Los Estados Unidos han decidido reforzar su presencia militar en Oriente Medio con el despliegue del USS Gerald R. Ford, en un nuevo gesto de presión sobre Irán. El barco, considerado el más potente de la armada norteamericana, se encontraba en el Caribe como parte del dispositivo contra el narcotráfico impulsado por Donald Trump, pero será redirigido hacia la región en plena escalada de tensión con Teherán. El mismo presidente ha confirmado el movimiento y ha advertido que el envío responde al escenario abierto por las negociaciones indirectas sobre el programa nuclear iraní, que acaban de reanudarse. En declaraciones desde la Casa Blanca, el republicano ha asegurado que, si no hay acuerdo, la presencia del Gerald R. Ford será “necesaria”. A principios de semana, Trump ya había dejado entrever la posibilidad de enviar un segundo portaaviones si el diálogo con la república islámica fracasa; lo hizo en una entrevista con Axios.
“Si no tenemos un acuerdo, lo necesitaremos [el portaaviones]. Si tenemos un acuerdo, se irá. Se irá muy pronto. Tenemos uno que acaba de llegar [el USS Abraham Lincoln]. Si lo necesitamos, lo haremos servir. Lo tenemos listo, es una fuerza enorme”, ha afirmado. En paralelo a esta advertencia, fuentes norteamericanas citadas por The New York Times y por las cadenas ABC y Fox News apuntan que el Gerald R. Ford zarpará los próximos días con su grupo de escolta para dirigirse hacia el Golfo Pérsico, donde se uniría al grupo de ataque naval que llegó a la zona hace unas semanas.
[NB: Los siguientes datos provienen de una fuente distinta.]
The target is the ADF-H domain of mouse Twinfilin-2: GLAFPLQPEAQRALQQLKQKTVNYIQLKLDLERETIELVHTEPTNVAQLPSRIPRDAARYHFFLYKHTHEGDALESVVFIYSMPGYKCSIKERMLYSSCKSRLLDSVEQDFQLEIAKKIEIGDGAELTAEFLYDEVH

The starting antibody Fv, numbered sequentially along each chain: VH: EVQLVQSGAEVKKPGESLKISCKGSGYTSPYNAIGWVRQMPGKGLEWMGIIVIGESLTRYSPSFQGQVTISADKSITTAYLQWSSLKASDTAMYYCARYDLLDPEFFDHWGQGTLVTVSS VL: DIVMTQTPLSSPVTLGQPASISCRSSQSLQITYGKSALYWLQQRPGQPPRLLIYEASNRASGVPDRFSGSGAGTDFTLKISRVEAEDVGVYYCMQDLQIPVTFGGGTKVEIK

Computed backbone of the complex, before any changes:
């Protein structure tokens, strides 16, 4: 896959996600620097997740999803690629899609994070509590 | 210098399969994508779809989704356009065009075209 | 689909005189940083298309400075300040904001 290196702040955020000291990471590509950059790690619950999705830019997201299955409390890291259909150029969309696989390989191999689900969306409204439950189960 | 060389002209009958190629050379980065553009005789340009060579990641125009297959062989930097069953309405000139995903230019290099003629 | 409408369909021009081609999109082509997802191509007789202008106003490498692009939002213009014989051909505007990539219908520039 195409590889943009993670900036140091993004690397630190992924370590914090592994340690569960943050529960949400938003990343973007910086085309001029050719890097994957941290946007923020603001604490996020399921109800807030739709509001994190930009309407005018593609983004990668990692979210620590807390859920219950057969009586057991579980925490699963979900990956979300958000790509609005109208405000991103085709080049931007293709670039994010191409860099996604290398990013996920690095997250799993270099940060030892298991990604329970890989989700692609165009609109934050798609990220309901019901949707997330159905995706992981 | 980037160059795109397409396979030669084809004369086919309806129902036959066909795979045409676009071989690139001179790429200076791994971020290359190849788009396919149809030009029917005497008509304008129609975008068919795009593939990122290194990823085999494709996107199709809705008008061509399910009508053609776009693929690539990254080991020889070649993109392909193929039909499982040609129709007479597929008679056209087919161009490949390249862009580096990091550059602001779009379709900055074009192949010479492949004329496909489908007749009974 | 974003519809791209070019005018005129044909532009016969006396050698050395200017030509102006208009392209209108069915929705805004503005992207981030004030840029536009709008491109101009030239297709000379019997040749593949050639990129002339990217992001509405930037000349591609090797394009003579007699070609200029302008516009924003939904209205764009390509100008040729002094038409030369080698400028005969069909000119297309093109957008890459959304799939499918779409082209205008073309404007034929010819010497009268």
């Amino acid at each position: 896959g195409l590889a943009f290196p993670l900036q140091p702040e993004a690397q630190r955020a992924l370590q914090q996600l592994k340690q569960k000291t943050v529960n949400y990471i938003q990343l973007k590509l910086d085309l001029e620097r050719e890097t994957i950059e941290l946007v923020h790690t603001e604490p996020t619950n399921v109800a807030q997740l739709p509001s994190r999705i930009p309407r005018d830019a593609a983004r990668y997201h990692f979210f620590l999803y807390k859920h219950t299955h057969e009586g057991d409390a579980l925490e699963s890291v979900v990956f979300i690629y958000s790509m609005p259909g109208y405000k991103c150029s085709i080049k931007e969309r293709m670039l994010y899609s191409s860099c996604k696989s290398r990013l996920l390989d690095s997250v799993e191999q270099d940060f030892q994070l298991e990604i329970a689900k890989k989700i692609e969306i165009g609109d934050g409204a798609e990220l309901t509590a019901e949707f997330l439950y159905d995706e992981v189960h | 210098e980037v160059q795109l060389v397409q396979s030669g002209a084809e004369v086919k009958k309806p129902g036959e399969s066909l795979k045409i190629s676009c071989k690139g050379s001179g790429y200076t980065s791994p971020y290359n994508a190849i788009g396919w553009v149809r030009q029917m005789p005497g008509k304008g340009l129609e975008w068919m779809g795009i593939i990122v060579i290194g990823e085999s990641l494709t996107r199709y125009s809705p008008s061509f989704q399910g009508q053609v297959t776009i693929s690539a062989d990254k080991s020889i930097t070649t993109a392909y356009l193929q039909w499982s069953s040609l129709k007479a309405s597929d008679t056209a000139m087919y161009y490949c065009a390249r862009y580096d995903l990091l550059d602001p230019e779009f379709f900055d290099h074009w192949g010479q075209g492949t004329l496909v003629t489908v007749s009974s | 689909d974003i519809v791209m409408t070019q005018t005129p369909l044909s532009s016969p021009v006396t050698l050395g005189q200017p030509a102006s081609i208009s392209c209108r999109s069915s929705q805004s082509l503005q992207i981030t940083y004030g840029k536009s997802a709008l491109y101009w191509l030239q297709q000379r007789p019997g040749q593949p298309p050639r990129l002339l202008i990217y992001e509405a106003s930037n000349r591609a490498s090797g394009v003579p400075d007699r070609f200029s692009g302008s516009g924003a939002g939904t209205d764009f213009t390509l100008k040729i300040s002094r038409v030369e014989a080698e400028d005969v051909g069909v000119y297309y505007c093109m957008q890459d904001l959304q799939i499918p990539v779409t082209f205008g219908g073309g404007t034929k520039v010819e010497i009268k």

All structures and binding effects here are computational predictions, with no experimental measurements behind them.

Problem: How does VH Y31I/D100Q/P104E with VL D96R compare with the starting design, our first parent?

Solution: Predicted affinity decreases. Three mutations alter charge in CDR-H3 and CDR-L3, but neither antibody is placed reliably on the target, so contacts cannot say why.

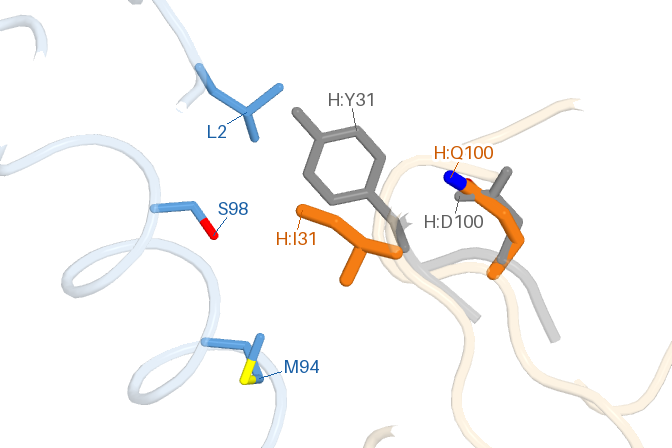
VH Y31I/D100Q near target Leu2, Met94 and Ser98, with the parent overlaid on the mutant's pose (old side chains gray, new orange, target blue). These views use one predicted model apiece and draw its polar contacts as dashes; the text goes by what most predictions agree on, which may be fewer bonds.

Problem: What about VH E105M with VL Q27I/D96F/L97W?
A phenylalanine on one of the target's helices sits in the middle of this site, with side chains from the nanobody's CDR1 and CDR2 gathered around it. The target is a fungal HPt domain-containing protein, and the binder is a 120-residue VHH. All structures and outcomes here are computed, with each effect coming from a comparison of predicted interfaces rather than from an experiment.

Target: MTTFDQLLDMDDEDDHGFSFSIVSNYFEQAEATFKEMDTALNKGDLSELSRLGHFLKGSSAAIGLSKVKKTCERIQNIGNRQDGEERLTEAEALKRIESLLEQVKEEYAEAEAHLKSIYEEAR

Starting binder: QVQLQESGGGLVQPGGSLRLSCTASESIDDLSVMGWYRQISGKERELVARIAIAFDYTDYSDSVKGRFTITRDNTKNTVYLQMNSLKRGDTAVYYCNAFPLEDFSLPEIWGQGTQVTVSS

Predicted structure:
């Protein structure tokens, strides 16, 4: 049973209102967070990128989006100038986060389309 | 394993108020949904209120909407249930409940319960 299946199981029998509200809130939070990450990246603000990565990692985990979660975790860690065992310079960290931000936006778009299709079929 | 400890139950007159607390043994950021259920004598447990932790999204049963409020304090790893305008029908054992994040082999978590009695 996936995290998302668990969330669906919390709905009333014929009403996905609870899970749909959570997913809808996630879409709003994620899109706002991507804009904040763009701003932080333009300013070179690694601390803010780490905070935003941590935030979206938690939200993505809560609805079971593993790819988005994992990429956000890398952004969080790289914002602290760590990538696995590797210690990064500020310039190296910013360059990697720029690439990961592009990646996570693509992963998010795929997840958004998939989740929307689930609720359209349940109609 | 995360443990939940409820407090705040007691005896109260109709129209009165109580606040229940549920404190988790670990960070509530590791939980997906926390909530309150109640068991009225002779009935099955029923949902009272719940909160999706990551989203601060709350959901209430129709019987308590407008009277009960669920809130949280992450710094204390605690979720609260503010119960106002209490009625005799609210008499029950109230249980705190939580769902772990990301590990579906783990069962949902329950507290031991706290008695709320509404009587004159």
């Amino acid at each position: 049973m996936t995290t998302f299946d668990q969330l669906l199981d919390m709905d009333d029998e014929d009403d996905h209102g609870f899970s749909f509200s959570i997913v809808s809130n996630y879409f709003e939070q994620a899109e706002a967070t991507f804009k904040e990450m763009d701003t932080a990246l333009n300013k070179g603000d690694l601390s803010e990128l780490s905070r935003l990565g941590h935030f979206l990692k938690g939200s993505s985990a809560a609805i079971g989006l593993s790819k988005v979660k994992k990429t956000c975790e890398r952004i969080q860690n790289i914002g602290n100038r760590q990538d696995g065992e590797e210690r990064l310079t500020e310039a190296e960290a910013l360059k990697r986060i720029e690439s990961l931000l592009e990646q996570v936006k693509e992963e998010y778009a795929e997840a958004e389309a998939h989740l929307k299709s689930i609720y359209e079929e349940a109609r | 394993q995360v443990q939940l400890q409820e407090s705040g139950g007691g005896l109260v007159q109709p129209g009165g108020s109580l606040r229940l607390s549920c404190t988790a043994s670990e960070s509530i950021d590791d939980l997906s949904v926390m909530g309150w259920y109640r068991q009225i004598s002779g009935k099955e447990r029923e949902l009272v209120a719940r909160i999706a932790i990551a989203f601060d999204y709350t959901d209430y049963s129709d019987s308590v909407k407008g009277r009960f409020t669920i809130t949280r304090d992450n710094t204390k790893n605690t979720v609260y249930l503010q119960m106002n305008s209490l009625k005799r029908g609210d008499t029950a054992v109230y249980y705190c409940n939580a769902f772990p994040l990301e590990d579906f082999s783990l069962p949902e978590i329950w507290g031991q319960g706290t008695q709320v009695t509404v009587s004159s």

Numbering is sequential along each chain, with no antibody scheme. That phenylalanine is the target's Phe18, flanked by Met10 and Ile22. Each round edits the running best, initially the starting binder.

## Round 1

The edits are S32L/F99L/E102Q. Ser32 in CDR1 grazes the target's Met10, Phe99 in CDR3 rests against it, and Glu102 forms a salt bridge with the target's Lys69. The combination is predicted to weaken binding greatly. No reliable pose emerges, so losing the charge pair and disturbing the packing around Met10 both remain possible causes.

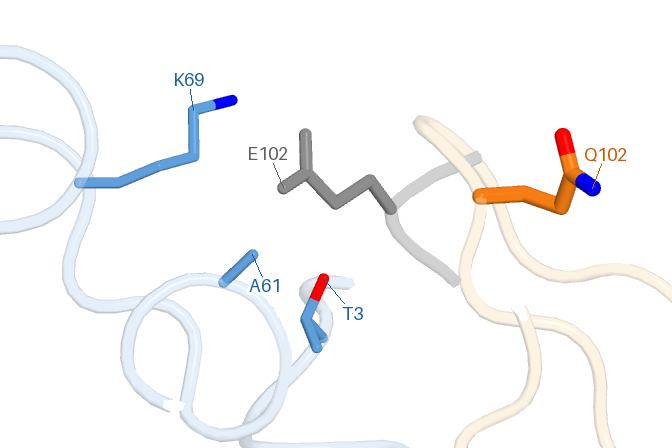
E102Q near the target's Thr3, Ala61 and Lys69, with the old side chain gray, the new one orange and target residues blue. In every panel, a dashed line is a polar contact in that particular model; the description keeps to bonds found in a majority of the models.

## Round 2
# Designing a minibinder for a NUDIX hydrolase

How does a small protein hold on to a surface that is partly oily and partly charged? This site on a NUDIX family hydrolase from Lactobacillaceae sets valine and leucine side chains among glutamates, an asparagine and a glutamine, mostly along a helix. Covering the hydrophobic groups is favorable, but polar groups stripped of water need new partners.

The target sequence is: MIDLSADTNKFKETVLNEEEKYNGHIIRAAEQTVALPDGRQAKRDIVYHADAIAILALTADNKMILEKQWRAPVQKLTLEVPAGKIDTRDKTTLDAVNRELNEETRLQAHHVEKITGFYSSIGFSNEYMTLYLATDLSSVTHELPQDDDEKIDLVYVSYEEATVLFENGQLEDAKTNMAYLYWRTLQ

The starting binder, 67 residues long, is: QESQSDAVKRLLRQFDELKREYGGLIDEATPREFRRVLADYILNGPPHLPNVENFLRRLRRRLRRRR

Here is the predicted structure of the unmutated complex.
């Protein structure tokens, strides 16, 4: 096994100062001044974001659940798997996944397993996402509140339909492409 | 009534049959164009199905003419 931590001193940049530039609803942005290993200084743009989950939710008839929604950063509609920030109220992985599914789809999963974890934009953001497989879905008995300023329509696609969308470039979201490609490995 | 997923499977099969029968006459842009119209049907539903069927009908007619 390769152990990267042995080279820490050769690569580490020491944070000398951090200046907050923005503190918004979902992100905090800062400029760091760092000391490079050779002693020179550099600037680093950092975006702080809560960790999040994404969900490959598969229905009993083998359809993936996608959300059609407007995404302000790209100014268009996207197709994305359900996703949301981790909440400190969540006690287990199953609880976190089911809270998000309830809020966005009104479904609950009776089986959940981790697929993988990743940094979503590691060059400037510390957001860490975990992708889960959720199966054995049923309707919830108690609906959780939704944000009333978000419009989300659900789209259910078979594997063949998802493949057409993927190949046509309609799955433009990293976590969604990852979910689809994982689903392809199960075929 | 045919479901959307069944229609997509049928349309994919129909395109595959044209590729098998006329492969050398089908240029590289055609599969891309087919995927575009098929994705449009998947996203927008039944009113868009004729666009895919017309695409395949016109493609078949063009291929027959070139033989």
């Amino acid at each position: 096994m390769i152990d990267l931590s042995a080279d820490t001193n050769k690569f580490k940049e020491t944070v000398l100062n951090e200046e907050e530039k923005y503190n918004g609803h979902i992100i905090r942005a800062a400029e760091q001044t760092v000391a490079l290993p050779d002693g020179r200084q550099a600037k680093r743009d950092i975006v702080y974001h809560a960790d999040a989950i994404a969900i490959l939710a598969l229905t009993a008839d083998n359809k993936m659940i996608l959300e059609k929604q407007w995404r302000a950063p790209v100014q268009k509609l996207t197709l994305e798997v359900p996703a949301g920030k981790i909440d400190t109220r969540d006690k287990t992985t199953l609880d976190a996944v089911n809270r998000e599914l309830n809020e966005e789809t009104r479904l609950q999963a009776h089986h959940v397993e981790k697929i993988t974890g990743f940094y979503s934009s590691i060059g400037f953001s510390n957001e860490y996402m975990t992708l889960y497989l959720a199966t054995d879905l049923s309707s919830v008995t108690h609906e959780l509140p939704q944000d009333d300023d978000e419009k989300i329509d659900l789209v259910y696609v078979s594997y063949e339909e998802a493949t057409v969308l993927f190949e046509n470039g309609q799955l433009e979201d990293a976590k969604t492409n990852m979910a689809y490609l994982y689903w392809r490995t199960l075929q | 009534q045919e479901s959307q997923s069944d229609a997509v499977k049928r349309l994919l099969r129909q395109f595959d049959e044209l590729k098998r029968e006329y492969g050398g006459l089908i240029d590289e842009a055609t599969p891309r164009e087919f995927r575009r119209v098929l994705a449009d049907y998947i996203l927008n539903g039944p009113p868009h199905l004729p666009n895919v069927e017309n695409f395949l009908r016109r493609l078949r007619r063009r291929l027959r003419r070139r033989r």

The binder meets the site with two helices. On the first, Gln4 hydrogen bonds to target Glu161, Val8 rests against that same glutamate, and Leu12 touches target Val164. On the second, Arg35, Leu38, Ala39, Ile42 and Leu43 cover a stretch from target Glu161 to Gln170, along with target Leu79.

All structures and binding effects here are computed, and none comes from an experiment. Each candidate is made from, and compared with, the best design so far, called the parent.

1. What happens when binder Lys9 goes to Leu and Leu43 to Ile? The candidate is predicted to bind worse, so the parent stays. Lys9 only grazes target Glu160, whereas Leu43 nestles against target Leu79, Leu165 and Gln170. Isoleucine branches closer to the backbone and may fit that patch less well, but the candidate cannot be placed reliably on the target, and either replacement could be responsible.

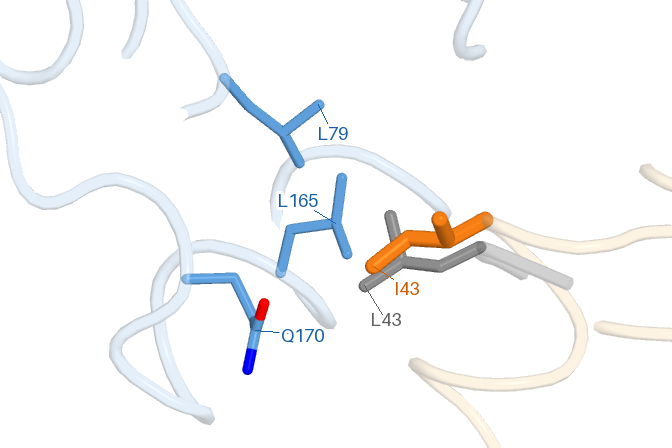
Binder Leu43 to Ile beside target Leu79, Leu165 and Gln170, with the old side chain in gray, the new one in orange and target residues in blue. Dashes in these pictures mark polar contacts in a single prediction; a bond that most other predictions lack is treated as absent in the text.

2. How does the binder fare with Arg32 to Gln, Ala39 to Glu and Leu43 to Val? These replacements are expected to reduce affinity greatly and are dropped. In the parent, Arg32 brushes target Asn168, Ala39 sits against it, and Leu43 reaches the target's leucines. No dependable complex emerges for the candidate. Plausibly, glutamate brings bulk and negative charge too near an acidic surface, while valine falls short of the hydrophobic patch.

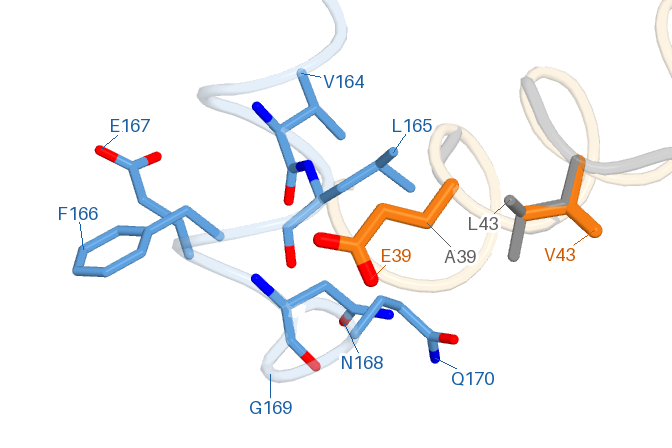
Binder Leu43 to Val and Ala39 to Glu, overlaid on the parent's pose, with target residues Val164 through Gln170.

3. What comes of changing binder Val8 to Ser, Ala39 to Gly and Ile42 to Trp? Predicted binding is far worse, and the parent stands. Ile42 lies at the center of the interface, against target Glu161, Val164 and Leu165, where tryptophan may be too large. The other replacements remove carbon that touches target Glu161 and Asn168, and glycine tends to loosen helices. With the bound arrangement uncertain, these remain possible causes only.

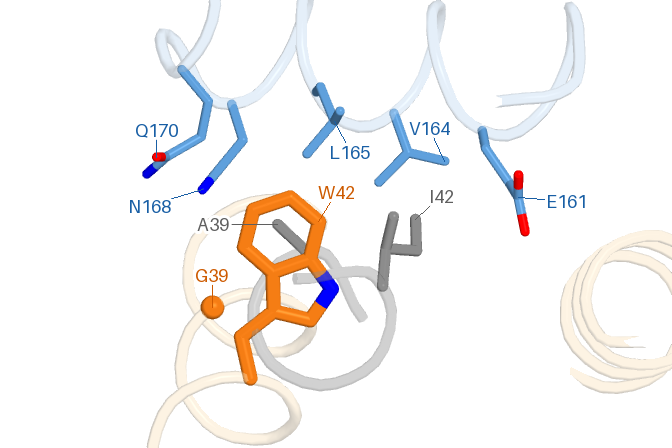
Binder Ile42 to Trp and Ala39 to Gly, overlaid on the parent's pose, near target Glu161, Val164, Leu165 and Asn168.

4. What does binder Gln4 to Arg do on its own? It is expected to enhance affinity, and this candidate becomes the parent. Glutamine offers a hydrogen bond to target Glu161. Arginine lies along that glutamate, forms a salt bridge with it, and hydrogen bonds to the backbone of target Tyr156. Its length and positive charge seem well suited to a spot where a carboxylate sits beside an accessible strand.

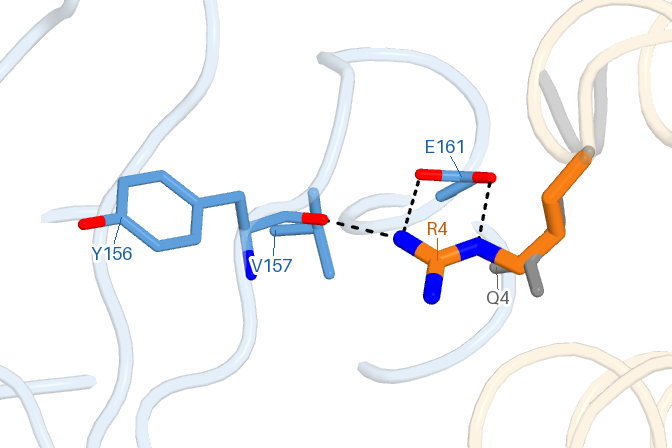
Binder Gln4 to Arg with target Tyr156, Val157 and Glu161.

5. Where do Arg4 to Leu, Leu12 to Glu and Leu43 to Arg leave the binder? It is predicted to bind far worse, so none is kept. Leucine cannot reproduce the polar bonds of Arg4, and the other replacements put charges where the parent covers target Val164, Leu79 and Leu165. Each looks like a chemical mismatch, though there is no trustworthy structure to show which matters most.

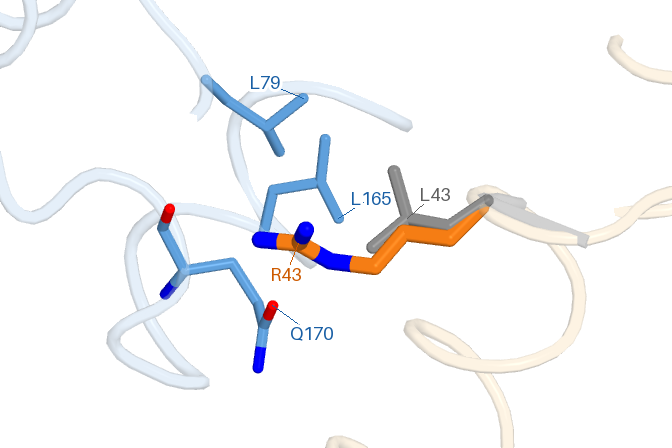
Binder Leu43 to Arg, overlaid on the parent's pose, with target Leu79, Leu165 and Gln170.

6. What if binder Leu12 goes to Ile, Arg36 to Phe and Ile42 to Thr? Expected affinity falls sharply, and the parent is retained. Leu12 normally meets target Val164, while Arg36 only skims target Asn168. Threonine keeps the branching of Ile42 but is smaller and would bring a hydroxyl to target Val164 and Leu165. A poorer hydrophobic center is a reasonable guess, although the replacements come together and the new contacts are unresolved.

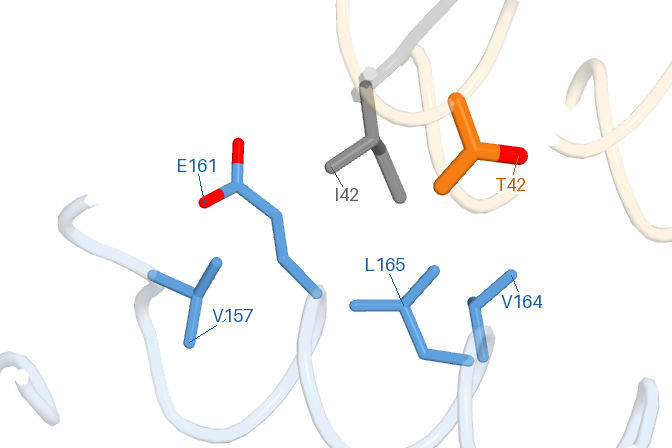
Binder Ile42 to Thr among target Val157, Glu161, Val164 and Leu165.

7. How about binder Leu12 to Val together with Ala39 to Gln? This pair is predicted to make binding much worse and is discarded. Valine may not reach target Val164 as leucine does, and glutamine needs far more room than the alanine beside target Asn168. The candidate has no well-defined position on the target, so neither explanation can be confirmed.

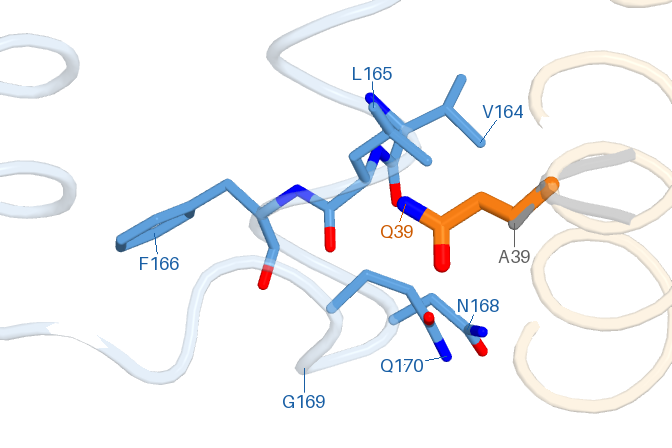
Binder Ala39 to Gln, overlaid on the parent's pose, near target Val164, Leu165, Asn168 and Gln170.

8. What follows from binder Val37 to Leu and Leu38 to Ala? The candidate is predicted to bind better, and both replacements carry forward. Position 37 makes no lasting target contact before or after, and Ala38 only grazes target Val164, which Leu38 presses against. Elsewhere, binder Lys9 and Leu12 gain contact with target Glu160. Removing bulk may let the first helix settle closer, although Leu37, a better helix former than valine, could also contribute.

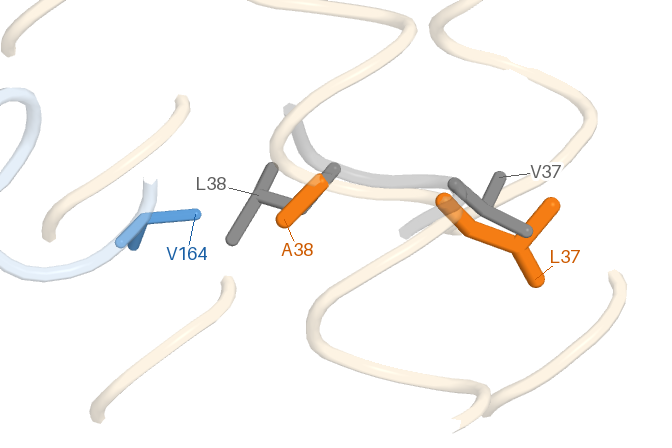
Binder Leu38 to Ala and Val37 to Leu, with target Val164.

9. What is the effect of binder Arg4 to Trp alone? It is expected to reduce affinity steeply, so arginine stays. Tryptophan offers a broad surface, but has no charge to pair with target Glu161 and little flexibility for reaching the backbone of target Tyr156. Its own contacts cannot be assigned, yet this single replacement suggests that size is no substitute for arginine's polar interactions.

🇺🇸|•|President Trump on the USS Gerald R. Ford deployment to the Middle East: 'In case we don't make a deal, we'll need it... If we have a deal, we could cut it short, it will be leaving very soon.'
— WashingtonAmerica.Net (@WADailyNews) 13 de febrero de 2026
Leverage in Iran nuclear/ballistic talks amid ongoing tensions. pic.twitter.com/77F87BSJz1
El Gerald R. Ford inició un despliegue excepcional el pasado junio y, tras navegar por el Mediterráneo, fue trasladado al Caribe, donde a mediados de noviembre asumió una misión ligada a la campaña de presión de Washington contra el entonces gobierno de Nicolás Maduro en Venezuela. En aquel marco, aviones de combate embarcados en el Ford intervinieron en el ataque del 3 de enero en Caracas que acabó con la captura del líder bolivariano y de su esposa, Cilia Flores. Según ha revelado The New York Times, el calendario se ha ido estirando y la tripulación no volvería al puerto de origen, en Virginia, hasta finales de abril o principios de mayo, es decir, semanas más tarde del periodo que tenía programado para hacer allí reparaciones importantes.
El portaaviones más grande jamás construido
El Gerald R. Ford es mucho más que un simple portaaviones. Es el primer ejemplar de una nueva generación de gigantes navales diseñados para proyectar el poder de los Estados Unidos en cualquier rincón del planeta. Lleva el nombre del 38.º presidente estadounidense, Gerald R. Ford, que ocupó la Casa Blanca de manera breve tras la dimisión de Richard Nixon y no logró la reelección. El buque es el emblema de la nueva clase de portaaviones de la Armada estadounidense, que incluye también el John F. Kennedy y el Enterprise, todos ellos con tecnología avanzada y capacidades operativas nunca vistas hasta ahora. Con una capacidad ofensiva y logística descomunal, el portaaviones es hoy el símbolo visible del giro belicista que ha emprendido la administración Trump en su guerra contra el narcotráfico.